The answer of the defendants in error, in addition to a general denial, set up a contract consisting of a bid in writing made by Speer and Dow and the acceptance thereof by the board of trustees of the town, and alleged that by the terms of this contract Speer and Dow were entitled to the accrued interest. This bid and its acceptance comprises the contract referred to in the first assignment of error, and the grounds urged *Page 145 against its admission in evidence may be briefly stated as follows:

(1) Because the waterworks bonds did not run for the full period of 25 years.

(2) Because the contract was made with the board of trustees, and not with the town treasurer.

(3) Because no special bond of the town treasurer was executed and filed before the sale of the bonds was made.
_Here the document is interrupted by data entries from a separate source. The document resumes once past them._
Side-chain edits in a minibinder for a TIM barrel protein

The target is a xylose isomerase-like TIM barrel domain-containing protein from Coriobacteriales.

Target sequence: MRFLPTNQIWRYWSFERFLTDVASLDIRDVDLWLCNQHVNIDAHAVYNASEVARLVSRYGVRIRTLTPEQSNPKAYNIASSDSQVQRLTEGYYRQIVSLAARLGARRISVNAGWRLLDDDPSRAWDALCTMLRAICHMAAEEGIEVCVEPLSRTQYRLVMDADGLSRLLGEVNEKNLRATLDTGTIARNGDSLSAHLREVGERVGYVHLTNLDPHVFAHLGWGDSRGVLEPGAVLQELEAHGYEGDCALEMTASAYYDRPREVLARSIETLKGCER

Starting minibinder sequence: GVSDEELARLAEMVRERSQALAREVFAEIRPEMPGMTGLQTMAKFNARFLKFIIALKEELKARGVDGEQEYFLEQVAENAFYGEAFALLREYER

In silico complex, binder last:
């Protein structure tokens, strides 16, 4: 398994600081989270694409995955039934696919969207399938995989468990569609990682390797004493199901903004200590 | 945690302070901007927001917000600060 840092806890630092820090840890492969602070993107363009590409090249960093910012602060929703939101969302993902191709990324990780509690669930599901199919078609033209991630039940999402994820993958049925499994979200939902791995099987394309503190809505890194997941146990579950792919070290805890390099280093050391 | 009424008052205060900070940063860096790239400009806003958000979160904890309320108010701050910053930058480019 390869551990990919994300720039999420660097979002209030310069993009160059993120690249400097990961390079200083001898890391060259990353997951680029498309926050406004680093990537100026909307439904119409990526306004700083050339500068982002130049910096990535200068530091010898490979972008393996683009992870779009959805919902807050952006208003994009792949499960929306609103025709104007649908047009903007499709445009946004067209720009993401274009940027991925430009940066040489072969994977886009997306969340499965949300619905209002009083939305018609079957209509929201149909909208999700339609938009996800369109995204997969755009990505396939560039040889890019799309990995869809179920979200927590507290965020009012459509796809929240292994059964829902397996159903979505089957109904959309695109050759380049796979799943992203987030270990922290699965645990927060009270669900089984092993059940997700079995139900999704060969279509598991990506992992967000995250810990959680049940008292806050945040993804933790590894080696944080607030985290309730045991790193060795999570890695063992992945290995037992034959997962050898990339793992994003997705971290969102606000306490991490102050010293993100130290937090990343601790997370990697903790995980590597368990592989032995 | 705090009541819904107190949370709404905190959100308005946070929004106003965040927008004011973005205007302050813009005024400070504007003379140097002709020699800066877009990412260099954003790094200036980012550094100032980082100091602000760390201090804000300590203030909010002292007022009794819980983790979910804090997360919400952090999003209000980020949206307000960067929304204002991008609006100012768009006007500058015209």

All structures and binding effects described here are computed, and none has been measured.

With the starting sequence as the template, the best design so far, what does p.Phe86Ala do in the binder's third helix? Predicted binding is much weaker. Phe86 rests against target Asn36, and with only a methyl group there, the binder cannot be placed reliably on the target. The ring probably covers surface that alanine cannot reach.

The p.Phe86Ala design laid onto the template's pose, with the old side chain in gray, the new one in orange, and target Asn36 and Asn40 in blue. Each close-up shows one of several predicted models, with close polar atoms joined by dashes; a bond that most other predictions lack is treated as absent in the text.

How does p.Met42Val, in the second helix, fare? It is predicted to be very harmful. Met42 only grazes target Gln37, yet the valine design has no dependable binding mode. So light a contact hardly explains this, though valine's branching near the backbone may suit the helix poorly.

These grounds for objecting to the introduction of the contract in evidence seem to us to be wholly without merit. They all question the validity of the bonds themselves, and as the action of the plaintiff was commenced and prosecuted on the theory that the bonds were valid and that the sale to Speer and Dow was regular in all respects, we do not feel called upon to pass upon their validity for the purpose of ruling on this question. The plaintiff in its petition alleged that the sale of the bonds was contracted for by Speer and Dow at Ft. Smith, Ark., but does not attempt to state the terms of the contract in detail, or whether the same was oral or written. There can be no doubt that the contract referred to in the petition of the plaintiff and the one set up in detail in the answer of the defendants and later introduced in evidence were one and the same contract.
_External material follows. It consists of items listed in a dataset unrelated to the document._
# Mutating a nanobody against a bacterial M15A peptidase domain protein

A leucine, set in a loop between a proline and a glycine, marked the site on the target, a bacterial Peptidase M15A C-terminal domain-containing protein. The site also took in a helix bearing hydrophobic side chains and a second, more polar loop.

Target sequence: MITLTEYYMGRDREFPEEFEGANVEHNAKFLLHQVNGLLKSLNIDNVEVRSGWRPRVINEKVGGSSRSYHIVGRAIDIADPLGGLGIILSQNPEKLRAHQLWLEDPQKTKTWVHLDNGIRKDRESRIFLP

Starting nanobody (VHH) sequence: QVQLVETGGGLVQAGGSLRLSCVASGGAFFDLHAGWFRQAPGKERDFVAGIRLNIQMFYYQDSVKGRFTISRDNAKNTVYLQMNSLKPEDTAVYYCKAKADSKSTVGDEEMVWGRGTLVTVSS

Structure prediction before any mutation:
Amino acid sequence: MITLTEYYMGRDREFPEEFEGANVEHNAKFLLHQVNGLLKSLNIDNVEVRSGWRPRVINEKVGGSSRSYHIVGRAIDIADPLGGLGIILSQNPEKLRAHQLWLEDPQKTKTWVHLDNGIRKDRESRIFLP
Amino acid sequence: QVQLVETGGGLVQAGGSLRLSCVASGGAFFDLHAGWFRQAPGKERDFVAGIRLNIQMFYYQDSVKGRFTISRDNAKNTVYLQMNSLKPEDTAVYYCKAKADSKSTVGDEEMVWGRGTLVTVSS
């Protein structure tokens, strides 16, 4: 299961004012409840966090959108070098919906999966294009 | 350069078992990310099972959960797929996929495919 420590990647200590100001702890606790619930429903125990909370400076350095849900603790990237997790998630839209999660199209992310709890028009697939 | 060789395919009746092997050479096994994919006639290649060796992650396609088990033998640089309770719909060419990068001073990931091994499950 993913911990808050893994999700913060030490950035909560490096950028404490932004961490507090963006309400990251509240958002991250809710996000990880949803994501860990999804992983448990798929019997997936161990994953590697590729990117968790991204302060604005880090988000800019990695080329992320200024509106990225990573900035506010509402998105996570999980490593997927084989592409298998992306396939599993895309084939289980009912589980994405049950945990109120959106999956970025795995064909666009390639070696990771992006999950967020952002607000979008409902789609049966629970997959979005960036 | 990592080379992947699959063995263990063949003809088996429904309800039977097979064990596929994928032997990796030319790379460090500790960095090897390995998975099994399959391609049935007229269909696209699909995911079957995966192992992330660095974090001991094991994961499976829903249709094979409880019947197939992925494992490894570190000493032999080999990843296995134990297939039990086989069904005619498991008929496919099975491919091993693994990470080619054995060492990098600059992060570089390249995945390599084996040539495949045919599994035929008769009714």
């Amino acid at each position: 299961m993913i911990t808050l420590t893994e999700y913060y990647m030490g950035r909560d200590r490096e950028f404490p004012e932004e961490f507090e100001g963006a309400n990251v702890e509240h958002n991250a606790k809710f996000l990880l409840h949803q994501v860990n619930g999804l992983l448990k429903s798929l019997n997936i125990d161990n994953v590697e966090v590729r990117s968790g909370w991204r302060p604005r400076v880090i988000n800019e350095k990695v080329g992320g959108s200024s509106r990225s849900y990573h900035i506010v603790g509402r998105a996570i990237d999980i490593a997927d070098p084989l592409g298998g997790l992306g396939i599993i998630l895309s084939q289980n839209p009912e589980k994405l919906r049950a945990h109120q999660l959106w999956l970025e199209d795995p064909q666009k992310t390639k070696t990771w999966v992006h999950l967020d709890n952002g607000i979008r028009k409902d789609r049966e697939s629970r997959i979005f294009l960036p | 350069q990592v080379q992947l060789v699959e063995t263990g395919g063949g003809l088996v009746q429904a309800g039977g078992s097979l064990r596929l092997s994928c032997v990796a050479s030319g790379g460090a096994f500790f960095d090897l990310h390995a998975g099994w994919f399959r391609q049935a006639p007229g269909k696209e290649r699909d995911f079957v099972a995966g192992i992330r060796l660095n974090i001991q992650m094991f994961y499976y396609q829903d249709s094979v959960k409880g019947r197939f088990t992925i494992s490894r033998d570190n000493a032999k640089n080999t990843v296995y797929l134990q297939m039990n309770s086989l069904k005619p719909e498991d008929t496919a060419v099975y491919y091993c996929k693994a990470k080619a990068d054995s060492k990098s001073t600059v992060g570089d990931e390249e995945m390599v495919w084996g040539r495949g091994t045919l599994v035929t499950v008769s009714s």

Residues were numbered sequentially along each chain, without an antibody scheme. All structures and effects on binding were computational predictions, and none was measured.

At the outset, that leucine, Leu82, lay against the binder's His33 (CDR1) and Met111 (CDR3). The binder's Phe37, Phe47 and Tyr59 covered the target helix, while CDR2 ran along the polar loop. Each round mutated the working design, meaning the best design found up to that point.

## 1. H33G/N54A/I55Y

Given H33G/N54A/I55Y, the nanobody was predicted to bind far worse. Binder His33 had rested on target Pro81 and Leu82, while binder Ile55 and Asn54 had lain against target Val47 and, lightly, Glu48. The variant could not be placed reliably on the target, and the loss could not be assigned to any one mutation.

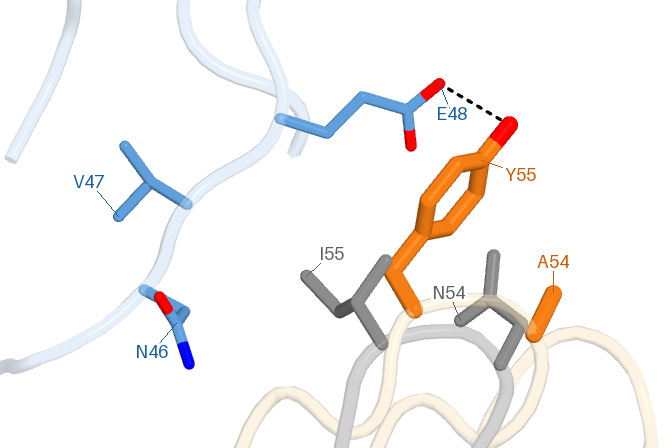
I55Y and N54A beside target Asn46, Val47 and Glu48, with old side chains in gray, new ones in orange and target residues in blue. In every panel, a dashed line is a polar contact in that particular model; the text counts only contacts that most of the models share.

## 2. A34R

As the only question in the case turns on whether Speer and Dow were entitled to the accrued interest by the terms of this contract, its admissibility in evidence seems obvious. And as it was admitted below that the bonds were delivered to Speer and Dow pursuant to the terms of this contract, there is nothing in the case for review except the pure question of law arising out of the construction placed upon this contract by the trial court. In these circumstances, assignments of error predicated upon the giving or the refusal to give instructions are wholly immaterial.

Although the case seems to have been submitted to the jury, the trial court correctly entertained the view that in the circumstances developed by the evidence it was his duty to construe the contract. This he did, and found as a matter of law that by the terms of the contract Speer and Dow were entitled to the accrued interest. This is clearly shown by one of the instructions given and objected to, which reads as, follows:

"There was a written contract in this case, which is; undisputed by both parties. whereby Speer and Dow, bond buyers, of Ft. Smith. Ark., were to purchase these bonds at 98 per cent. on the dollar. The contract clearly shows that they were to pay 98 per cent. of the $50,000. This controversy arises from the fact that there was some time elapsed between the date of the bonds and the time they were delivered, and it is being contended here, in substance and effect, that the town treasurer should have collected 98 per cent. of the face of the bonds that were due at the time of the delivery, but the undisputed contract, as I construe it, contemplates that they, Speer and. Dow, should have these bonds witch coupons attached, and of course that would allow them to collect the face of these coupons from the city."

As upon an examination of the contract we agree with the construction placed upon it by the trial court, nothing further remains to be said.

For the reasons stated, the judgment of the court below is affirmed.

OWEN, C. J., and RAINEY, HARRISON. and JOHNSON, JJ., concur.